**ASSIGNMENT**
Omit all pictures and transcribe only the lines in the entries below that run from the line with "K58F near target" through the line with "Trial 10, Y100F, removed".

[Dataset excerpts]

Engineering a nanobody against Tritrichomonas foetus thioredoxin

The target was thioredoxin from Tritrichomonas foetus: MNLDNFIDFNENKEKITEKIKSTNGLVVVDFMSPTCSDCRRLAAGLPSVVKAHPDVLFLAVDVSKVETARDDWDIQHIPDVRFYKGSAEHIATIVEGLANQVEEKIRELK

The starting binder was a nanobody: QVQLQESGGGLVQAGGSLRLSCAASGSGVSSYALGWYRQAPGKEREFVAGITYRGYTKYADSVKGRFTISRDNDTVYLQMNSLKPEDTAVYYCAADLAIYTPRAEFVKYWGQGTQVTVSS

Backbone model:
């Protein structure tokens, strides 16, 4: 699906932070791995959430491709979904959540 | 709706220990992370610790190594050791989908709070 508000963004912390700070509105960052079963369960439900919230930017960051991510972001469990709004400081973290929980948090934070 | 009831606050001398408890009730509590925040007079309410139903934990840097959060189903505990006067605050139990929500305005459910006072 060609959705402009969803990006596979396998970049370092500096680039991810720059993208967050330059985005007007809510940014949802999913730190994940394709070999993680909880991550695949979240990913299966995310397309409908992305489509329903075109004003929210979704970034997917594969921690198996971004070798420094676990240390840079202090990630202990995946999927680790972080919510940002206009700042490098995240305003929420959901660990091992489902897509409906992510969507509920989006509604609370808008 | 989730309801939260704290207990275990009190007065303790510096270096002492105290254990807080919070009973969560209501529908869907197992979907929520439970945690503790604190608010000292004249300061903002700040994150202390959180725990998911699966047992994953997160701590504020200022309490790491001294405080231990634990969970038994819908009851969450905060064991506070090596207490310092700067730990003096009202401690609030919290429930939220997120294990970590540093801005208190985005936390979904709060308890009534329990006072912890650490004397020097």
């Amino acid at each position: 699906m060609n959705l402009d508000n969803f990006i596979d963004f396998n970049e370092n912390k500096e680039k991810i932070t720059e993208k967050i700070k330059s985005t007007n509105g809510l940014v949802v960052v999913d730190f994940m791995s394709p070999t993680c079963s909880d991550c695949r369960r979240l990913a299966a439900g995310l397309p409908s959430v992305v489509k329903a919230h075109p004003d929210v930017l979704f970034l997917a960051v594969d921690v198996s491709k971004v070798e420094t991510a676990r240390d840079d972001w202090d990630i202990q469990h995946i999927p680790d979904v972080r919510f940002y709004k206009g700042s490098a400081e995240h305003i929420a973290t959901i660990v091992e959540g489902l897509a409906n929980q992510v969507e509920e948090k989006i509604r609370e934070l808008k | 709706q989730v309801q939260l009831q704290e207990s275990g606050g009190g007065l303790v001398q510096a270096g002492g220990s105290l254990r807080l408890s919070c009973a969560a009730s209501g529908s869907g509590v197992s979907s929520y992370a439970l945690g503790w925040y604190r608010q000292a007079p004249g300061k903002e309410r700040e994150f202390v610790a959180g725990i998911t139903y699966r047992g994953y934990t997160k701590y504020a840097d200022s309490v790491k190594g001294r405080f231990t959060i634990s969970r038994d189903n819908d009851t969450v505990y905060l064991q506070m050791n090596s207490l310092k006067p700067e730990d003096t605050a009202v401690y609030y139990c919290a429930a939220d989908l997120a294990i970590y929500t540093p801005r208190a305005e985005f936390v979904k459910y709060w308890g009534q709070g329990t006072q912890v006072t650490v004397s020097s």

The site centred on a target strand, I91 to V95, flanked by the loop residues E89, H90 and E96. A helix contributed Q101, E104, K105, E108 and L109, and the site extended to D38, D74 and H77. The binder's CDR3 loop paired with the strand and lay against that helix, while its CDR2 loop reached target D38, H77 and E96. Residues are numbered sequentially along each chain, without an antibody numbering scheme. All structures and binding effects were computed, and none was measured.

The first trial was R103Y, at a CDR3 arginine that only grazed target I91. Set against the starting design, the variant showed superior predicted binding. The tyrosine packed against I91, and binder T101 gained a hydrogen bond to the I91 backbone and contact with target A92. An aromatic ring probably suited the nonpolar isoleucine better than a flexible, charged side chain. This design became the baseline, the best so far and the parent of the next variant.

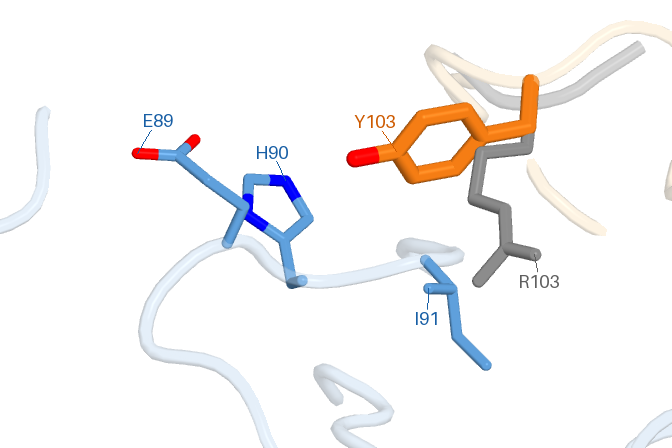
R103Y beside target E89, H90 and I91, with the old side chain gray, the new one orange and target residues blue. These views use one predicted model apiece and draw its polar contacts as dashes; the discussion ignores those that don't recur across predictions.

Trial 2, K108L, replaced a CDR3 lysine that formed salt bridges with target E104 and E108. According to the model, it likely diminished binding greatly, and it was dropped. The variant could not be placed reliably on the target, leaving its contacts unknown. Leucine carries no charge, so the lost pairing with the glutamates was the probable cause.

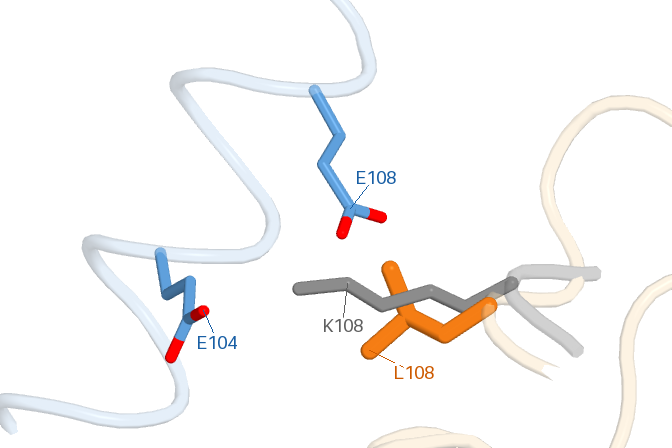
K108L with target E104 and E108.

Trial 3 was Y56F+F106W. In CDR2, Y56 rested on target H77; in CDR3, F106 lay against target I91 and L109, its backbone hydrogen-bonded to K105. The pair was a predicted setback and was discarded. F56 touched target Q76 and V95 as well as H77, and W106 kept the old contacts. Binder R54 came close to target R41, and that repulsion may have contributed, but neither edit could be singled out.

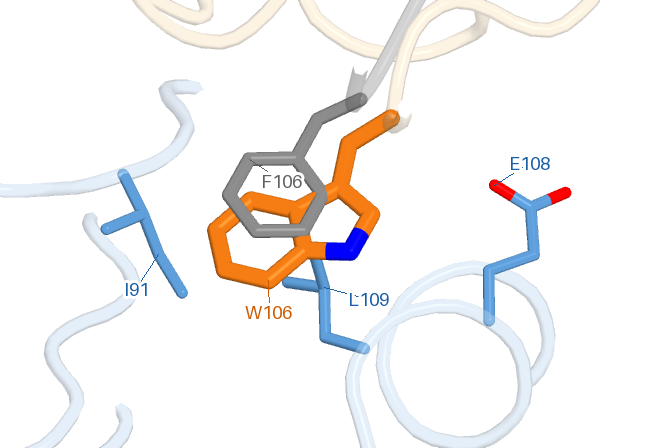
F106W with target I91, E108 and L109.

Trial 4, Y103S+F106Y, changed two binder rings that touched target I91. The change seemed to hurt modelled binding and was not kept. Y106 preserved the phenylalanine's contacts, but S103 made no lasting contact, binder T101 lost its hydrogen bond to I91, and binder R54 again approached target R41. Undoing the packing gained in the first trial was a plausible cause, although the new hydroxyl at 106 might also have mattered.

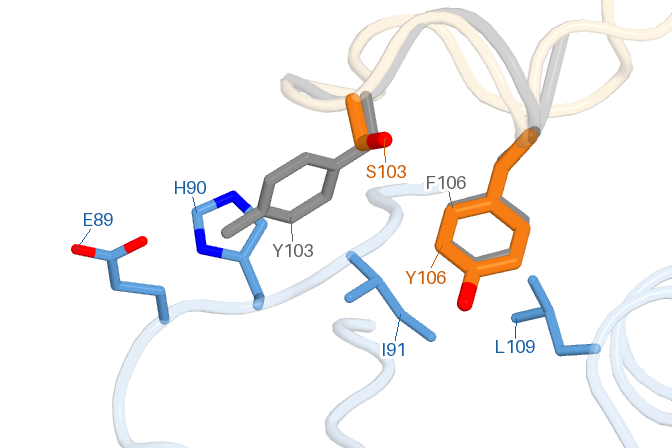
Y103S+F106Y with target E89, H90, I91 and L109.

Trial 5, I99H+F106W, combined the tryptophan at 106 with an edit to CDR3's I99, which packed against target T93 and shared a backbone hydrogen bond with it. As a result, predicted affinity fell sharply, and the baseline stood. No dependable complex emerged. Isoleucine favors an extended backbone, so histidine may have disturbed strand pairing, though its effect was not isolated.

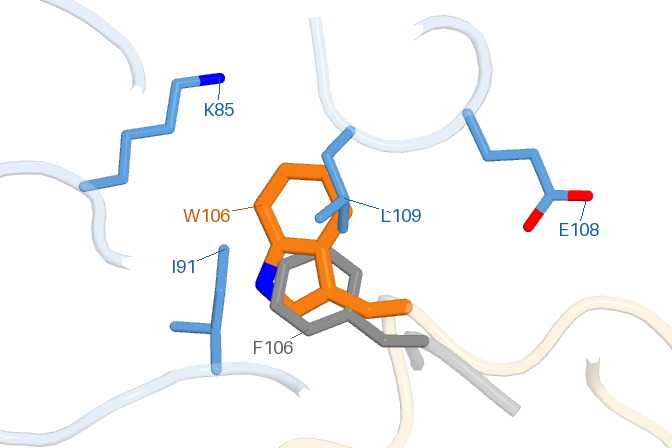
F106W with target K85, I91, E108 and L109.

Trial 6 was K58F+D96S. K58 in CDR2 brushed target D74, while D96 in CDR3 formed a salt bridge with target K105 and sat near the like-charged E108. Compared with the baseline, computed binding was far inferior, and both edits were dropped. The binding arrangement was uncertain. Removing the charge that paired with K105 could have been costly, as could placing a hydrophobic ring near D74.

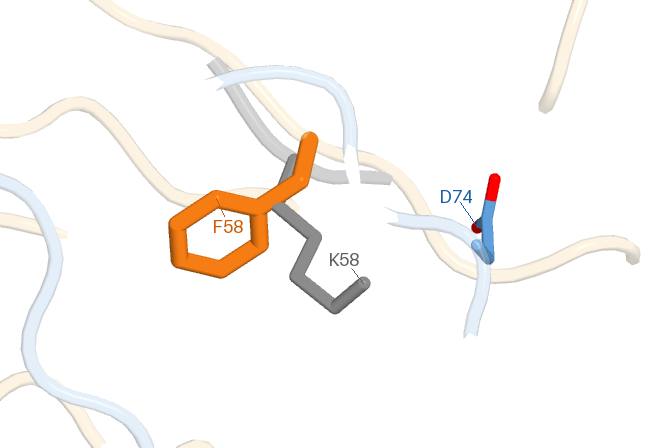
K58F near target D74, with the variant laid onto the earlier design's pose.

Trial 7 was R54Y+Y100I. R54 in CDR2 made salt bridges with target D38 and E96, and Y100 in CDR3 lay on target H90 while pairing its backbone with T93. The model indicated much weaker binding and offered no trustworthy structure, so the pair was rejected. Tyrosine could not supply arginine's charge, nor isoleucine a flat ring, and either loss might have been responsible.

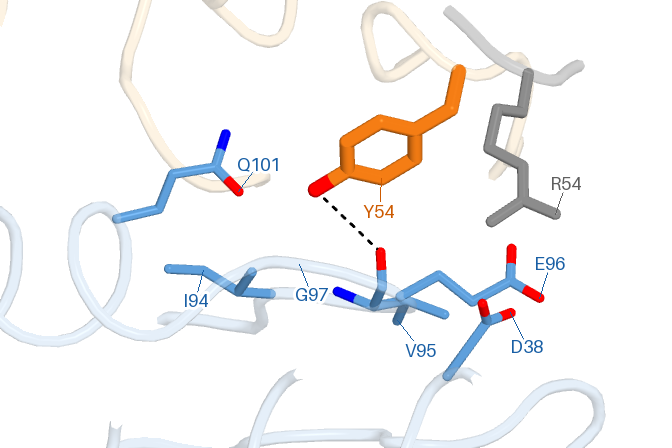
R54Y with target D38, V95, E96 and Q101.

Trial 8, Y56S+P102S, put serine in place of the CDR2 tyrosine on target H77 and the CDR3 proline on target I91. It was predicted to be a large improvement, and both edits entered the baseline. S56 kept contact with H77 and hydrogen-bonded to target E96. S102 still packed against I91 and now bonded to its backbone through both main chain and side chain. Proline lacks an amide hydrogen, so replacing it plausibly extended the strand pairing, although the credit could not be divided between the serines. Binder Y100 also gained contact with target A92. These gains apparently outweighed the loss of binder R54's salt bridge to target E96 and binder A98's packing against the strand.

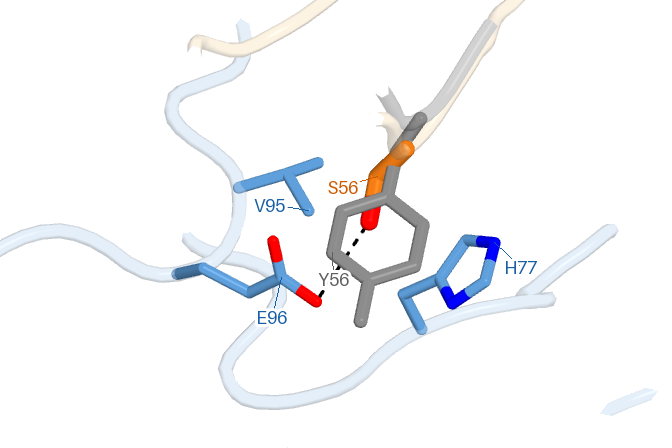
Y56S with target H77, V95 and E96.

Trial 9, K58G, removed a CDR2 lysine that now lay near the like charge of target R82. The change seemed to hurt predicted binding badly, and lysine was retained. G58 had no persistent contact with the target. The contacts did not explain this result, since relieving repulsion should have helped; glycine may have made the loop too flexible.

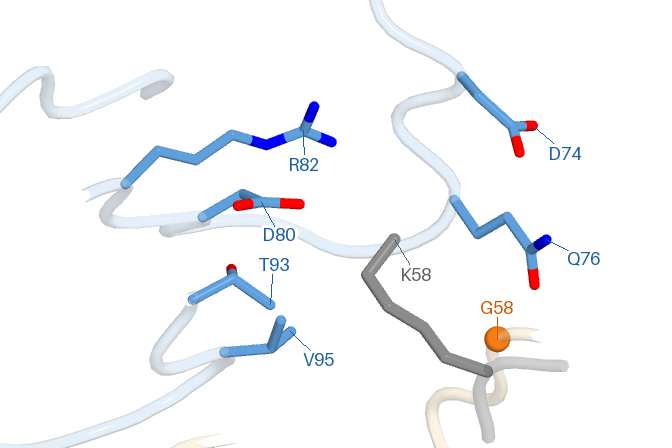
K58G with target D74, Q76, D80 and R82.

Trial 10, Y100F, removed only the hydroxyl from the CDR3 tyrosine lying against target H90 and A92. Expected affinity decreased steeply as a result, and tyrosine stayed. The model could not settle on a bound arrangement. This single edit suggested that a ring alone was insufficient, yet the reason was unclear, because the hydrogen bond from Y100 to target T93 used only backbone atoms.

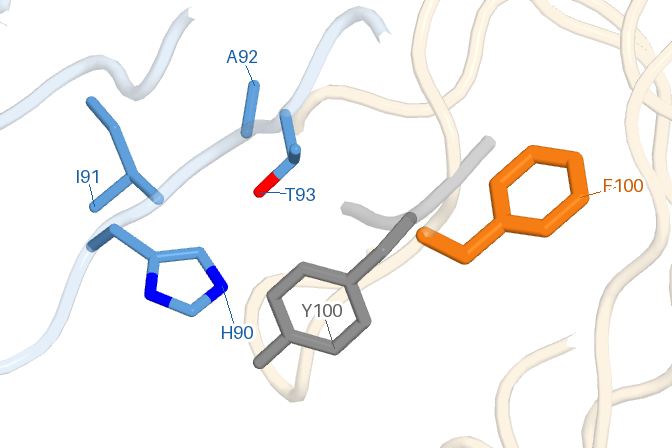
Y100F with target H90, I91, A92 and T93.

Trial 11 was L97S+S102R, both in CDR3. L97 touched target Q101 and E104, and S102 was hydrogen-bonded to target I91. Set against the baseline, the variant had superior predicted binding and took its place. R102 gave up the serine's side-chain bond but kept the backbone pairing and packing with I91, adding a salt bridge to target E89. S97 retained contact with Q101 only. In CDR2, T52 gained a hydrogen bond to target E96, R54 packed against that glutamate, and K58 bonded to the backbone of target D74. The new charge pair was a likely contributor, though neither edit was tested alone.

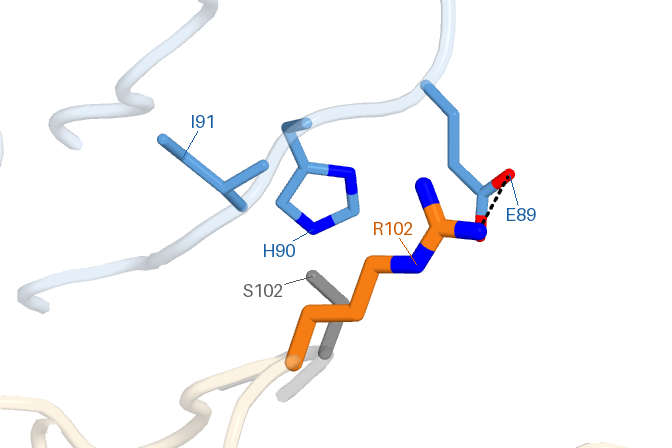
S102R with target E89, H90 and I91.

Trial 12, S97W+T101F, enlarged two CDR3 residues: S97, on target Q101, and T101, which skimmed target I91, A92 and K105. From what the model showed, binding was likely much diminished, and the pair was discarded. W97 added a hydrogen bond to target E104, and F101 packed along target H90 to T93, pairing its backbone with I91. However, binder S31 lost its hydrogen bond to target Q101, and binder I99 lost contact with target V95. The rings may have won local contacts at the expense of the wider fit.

**ANSWER BELOW**
K58F near target D74, with the variant laid onto the earlier design's pose.

Trial 7 was R54Y+Y100I. R54 in CDR2 made salt bridges with target D38 and E96, and Y100 in CDR3 lay on target H90 while pairing its backbone with T93. The model indicated much weaker binding and offered no trustworthy structure, so the pair was rejected. Tyrosine could not supply arginine's charge, nor isoleucine a flat ring, and either loss might have been responsible.

R54Y with target D38, V95, E96 and Q101.

Trial 8, Y56S+P102S, put serine in place of the CDR2 tyrosine on target H77 and the CDR3 proline on target I91. It was predicted to be a large improvement, and both edits entered the baseline. S56 kept contact with H77 and hydrogen-bonded to target E96. S102 still packed against I91 and now bonded to its backbone through both main chain and side chain. Proline lacks an amide hydrogen, so replacing it plausibly extended the strand pairing, although the credit could not be divided between the serines. Binder Y100 also gained contact with target A92. These gains apparently outweighed the loss of binder R54's salt bridge to target E96 and binder A98's packing against the strand.

Y56S with target H77, V95 and E96.

Trial 9, K58G, removed a CDR2 lysine that now lay near the like charge of target R82. The change seemed to hurt predicted binding badly, and lysine was retained. G58 had no persistent contact with the target. The contacts did not explain this result, since relieving repulsion should have helped; glycine may have made the loop too flexible.

K58G with target D74, Q76, D80 and R82.

Trial 10, Y100F, removed only the hydroxyl from the CDR3 tyrosine lying against target H90 and A92. Expected affinity decreased steeply as a result, and tyrosine stayed. The model could not settle on a bound arrangement. This single edit suggested that a ring alone was insufficient, yet the reason was unclear, because the hydrogen bond from Y100 to target T93 used only backbone atoms.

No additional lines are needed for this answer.